Work request: Within the records below, find the line with "Asp45Trp and Trp48Leu" and the line with "Client: Binder Asp85, in", then reproduce exactly those two lines and all lines between them, without any picture.
- - - - - - -
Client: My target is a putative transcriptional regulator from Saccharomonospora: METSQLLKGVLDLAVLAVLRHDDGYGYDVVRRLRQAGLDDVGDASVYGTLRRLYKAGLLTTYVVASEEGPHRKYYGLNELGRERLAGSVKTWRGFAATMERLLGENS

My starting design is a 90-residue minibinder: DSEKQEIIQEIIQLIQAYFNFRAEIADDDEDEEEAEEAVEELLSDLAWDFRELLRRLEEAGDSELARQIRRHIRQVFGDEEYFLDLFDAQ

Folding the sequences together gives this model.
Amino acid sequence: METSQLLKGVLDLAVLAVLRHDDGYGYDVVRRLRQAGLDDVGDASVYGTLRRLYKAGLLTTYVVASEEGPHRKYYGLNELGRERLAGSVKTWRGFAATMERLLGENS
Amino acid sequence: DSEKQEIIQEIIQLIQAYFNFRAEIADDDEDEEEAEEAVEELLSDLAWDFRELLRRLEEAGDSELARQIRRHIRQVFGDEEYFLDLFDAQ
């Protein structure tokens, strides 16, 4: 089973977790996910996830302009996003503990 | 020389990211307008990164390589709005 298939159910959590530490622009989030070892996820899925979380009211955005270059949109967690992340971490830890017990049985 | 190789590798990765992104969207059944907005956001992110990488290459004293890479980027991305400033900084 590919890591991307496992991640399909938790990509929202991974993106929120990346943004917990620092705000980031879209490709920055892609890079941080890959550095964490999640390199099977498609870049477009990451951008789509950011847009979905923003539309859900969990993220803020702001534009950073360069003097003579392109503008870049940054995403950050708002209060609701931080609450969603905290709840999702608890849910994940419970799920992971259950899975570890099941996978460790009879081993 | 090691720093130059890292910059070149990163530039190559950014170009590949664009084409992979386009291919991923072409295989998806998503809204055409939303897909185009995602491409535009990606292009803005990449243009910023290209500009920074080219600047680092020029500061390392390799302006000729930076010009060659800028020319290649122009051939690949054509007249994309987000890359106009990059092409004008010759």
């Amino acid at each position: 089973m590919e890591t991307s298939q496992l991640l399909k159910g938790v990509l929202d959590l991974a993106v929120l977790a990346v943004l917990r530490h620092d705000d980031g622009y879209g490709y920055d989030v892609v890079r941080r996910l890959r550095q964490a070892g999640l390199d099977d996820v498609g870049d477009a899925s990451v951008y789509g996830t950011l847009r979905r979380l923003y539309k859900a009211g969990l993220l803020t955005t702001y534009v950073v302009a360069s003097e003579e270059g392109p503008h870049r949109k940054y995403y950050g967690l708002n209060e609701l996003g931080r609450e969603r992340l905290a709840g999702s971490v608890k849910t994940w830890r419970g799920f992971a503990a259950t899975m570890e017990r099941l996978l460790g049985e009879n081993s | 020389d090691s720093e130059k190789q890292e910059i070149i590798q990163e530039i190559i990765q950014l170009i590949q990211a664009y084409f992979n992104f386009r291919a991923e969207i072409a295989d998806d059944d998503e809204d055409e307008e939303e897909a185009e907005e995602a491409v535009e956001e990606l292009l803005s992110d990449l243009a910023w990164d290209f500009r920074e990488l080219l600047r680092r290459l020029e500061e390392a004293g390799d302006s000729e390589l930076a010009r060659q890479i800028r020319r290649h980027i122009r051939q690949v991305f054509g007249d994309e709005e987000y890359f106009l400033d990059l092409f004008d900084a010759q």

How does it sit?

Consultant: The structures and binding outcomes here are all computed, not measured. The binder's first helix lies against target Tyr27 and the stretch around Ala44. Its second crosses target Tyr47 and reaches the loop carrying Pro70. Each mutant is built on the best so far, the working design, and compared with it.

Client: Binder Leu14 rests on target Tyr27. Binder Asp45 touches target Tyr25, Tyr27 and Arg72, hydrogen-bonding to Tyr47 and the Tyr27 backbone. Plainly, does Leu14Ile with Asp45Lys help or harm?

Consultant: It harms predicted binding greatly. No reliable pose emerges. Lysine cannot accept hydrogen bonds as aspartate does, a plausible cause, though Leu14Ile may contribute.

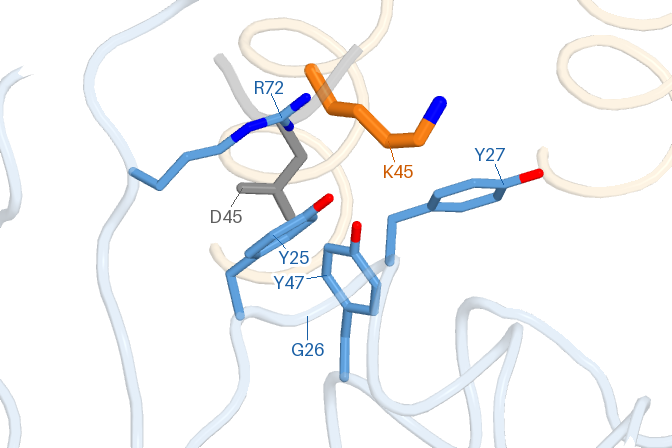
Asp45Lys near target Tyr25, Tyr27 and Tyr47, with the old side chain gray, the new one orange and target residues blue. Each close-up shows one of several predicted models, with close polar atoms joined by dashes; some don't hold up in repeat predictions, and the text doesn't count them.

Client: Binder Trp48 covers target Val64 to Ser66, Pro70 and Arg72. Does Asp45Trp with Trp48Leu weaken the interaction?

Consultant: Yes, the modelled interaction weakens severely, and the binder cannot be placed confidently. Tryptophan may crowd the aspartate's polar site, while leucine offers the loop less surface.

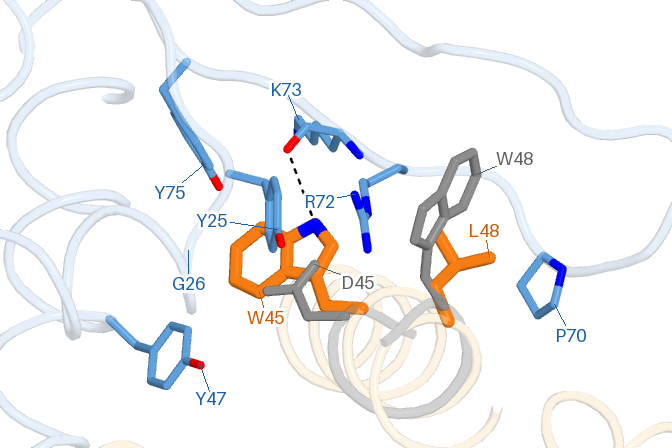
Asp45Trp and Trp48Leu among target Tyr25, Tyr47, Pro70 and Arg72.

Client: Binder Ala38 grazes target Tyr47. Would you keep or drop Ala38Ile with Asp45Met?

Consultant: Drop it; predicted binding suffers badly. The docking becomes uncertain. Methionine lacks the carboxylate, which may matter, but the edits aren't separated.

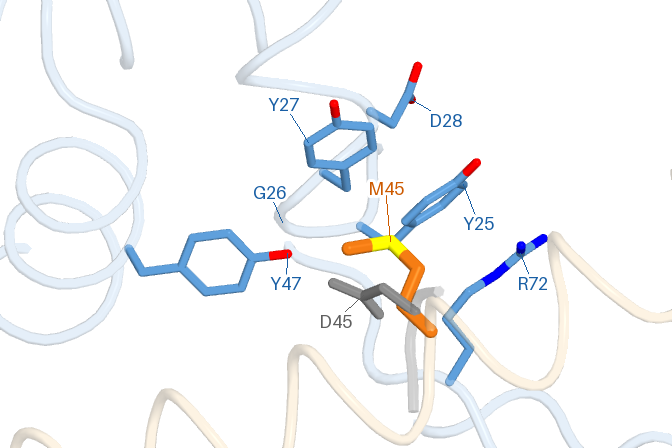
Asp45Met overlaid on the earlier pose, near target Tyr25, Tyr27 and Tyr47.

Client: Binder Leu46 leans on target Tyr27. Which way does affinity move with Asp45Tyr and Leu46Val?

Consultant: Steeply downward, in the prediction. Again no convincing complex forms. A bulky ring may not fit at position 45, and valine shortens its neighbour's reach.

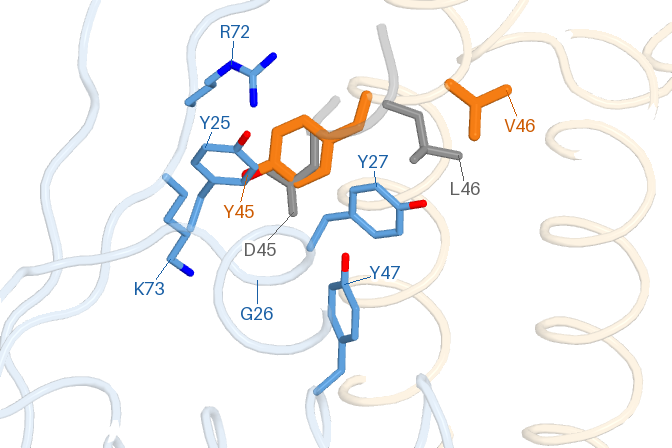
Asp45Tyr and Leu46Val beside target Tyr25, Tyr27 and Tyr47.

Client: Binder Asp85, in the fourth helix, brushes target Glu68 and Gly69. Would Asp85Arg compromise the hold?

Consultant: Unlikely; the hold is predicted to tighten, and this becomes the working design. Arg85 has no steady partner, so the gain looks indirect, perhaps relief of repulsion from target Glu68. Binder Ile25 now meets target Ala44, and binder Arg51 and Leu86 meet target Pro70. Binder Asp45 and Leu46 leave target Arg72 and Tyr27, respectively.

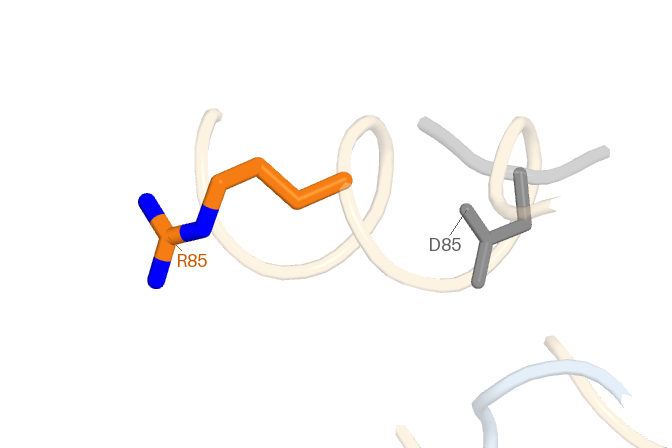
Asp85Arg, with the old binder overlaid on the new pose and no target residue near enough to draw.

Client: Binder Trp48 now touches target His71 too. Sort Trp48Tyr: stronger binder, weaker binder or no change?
- - - - - - -
Solution:
Asp45Trp and Trp48Leu among target Tyr25, Tyr47, Pro70 and Arg72.

Client: Binder Ala38 grazes target Tyr47. Would you keep or drop Ala38Ile with Asp45Met?

Consultant: Drop it; predicted binding suffers badly. The docking becomes uncertain. Methionine lacks the carboxylate, which may matter, but the edits aren't separated.

Asp45Met overlaid on the earlier pose, near target Tyr25, Tyr27 and Tyr47.

Client: Binder Leu46 leans on target Tyr27. Which way does affinity move with Asp45Tyr and Leu46Val?

Consultant: Steeply downward, in the prediction. Again no convincing complex forms. A bulky ring may not fit at position 45, and valine shortens its neighbour's reach.

Asp45Tyr and Leu46Val beside target Tyr25, Tyr27 and Tyr47.

Client: Binder Asp85, in the fourth helix, brushes target Glu68 and Gly69. Would Asp85Arg compromise the hold?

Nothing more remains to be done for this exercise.